Mas há obstáculos. Os maiores defensores dos supersalários são os presidentes de organizações de representação da magistratura e do Ministério Público. O argumento que utilizam para justificar vencimentos acima do teto é tratar esses valores adicionais como verbas indenizatórias.
Por exemplo, como se fosse um almoço de trabalho no qual se apresenta a conta para empresa. Em Brasília, é comum juiz ter casa e receber auxíliio-moradia. Há também um festival de diárias de viagem. Em resumo, o que seria expecional, uma exceção, virou regra e farra salarial.
São inúmeros os auxílios e vales de ajuda para moradia, educação, saúde, creche. A senadora Kátia Abreu (PMDB-TO), que tem feito um bom trabalho ao debater regras a fim de que haja respeito ao teto constitucional, leu no Senado um lista enorme desses chamados penduricalhos. Ora, eles são salários indiretos.
Também é preciso pôr fim ao efeito cascata quando há aumento do vencimento de um ministro do Supremo Tribunal Federal e isso tem impacto sobre o salário de desembargadores e juízes estaduais. No Judiciário e no Ministério Público, é bastante comum ultrapassar o teto constitucional.

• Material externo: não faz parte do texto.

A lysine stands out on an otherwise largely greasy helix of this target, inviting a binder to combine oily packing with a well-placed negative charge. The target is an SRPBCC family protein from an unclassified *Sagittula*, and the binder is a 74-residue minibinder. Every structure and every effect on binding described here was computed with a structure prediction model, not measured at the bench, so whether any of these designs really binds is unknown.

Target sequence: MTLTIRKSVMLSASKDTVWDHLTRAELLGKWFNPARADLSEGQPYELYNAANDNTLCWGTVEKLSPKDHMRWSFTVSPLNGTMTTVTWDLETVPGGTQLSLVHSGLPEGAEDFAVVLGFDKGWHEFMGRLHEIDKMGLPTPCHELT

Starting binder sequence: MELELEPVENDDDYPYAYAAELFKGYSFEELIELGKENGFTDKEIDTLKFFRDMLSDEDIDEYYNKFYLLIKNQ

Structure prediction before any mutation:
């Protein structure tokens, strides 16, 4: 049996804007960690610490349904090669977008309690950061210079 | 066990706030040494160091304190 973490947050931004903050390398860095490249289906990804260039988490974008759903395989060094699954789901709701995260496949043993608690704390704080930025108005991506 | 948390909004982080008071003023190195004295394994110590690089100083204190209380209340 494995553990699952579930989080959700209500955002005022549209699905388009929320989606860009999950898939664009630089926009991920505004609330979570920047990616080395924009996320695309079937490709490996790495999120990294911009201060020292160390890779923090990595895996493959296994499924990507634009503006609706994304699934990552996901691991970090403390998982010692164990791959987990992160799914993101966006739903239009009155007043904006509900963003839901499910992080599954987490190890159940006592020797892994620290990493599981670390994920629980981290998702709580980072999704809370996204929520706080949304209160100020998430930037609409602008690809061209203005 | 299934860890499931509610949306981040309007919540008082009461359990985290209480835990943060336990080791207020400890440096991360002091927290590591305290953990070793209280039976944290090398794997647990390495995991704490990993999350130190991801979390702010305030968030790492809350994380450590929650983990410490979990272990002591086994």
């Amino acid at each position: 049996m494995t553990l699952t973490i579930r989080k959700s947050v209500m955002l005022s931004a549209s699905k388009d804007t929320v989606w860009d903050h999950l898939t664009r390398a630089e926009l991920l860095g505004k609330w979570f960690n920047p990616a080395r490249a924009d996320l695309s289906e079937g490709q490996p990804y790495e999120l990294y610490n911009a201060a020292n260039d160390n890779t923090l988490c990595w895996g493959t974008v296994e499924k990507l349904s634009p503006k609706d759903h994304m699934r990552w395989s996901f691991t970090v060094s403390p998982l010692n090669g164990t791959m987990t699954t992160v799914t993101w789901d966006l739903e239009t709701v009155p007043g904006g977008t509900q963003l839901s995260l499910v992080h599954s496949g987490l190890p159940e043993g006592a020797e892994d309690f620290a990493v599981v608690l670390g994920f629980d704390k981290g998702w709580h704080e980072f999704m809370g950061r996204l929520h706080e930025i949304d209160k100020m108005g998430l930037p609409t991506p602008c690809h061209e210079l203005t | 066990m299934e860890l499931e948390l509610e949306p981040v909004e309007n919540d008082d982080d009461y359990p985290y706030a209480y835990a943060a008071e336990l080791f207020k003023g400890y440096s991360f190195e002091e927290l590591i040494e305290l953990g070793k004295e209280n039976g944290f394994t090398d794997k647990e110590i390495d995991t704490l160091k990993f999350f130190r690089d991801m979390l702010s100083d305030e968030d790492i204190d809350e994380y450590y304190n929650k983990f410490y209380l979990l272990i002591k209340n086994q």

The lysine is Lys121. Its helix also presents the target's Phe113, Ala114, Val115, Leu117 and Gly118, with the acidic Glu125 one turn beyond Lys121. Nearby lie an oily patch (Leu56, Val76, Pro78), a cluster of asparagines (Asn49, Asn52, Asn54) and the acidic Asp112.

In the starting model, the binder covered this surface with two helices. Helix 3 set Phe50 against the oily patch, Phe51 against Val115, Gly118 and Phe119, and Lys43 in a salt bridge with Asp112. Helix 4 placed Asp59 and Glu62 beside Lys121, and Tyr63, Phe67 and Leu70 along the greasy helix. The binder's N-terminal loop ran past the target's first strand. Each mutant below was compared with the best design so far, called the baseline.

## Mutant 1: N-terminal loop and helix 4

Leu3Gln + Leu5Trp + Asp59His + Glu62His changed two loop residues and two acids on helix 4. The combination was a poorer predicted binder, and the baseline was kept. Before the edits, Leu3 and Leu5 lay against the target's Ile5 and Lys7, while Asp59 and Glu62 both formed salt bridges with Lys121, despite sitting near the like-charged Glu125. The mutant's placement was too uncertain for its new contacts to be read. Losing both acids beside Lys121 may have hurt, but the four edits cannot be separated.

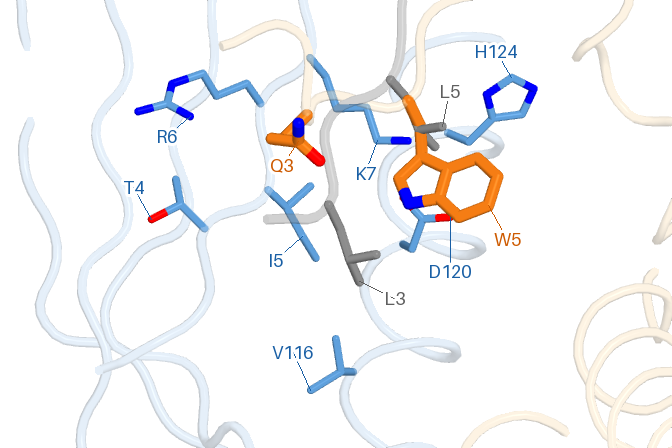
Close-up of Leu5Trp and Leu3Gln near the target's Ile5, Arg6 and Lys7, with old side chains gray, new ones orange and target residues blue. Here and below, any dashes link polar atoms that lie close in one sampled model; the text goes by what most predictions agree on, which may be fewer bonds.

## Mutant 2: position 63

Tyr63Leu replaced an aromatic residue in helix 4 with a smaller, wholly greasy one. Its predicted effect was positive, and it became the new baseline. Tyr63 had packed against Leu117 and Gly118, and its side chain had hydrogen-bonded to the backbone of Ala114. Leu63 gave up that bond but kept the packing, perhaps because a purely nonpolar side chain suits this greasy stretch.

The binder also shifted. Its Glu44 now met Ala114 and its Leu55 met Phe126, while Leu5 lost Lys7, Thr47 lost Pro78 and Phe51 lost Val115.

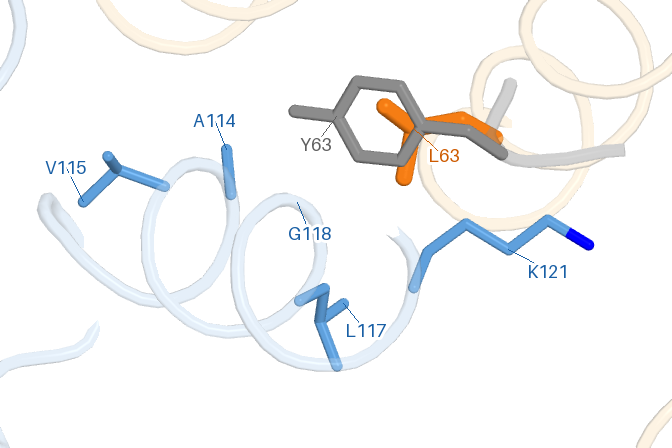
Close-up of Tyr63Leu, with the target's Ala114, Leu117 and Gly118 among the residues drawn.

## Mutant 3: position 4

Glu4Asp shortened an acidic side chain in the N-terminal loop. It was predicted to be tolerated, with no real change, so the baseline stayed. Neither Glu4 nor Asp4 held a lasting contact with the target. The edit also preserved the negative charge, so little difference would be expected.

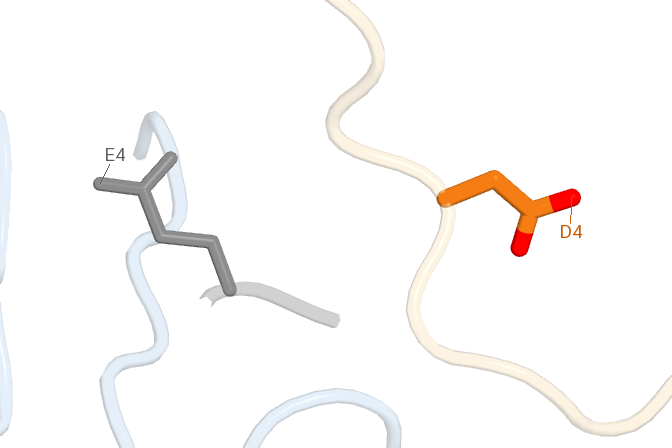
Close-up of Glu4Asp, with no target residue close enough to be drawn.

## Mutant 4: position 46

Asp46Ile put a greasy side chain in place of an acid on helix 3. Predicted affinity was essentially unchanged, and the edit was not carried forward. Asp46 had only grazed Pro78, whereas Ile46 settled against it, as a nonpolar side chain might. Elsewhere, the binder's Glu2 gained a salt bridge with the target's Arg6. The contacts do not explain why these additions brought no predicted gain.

Tem sido mistificador o atuante lobby de juízes e procuradores no Congresso. O argumento absurdo é o seguinte: dizer que o corte dos supersalários é retaliação da classe política ao combate à corrupção.
É inacreditável que quem acusa em nome da lei, como procuradores e promotores, e quem aplica a lei, como os magistrados, invoquem um argumento dessa natureza. A apropriação indevida de recursos públicos, por meio de penduricalhos que foram sendo criados ao longo de décadas, é uma forma de corrupção.
Não dá para propor combate à corrupção dos outros e preservar a própria corrupção. A Constituição Federal é clara. Tem havido um desrespeito à lei. É ilegal. Ponto.
A nova regra orçamentária que será aplicada com a PEC do Teto vai demandar muita discussão sobre onde colocar o dinheiro público. Esse dinheiro dever priorizar as políticas sociais para os mais pobres e os investimentos em infraestrutura. Não deve ser usado para aumentar salários de uma elite do funcionalismo que ganha bem para o padrão mundial e de forma acintosa para o padrão brasileiro.
O Poder Judiciário e o Ministério Público deveriam dar o exemplo numa hora de grave crise econômica e política. Nesse debate, falta maior ação da presidente do Supremo, Cármen Lúcia, e do procurador-geral da República, Rodrigo Janot. Seria importante que tivessem uma atuação pública mais clara a respeito desse assunto. Os dois tratam do tema lateralmente.
Como chefes de suas instituições, eles deveriam se posicionar sobre os projetos aprovados no Senado e que serão votados pela Câmara. Deveriam dizer publicamente o que pensam desses presidentes de organizações de representação da magistratura e do Ministério Público que passaram os últimos dias a defender de forma mais agressiva um privilégio vergonhoso.
Fingir que não estão vendo essa discussão é omissão pura e simples. Vira e mexe, juízes procuradores dizem que o Brasil está mudando. É preciso que eles também mudem.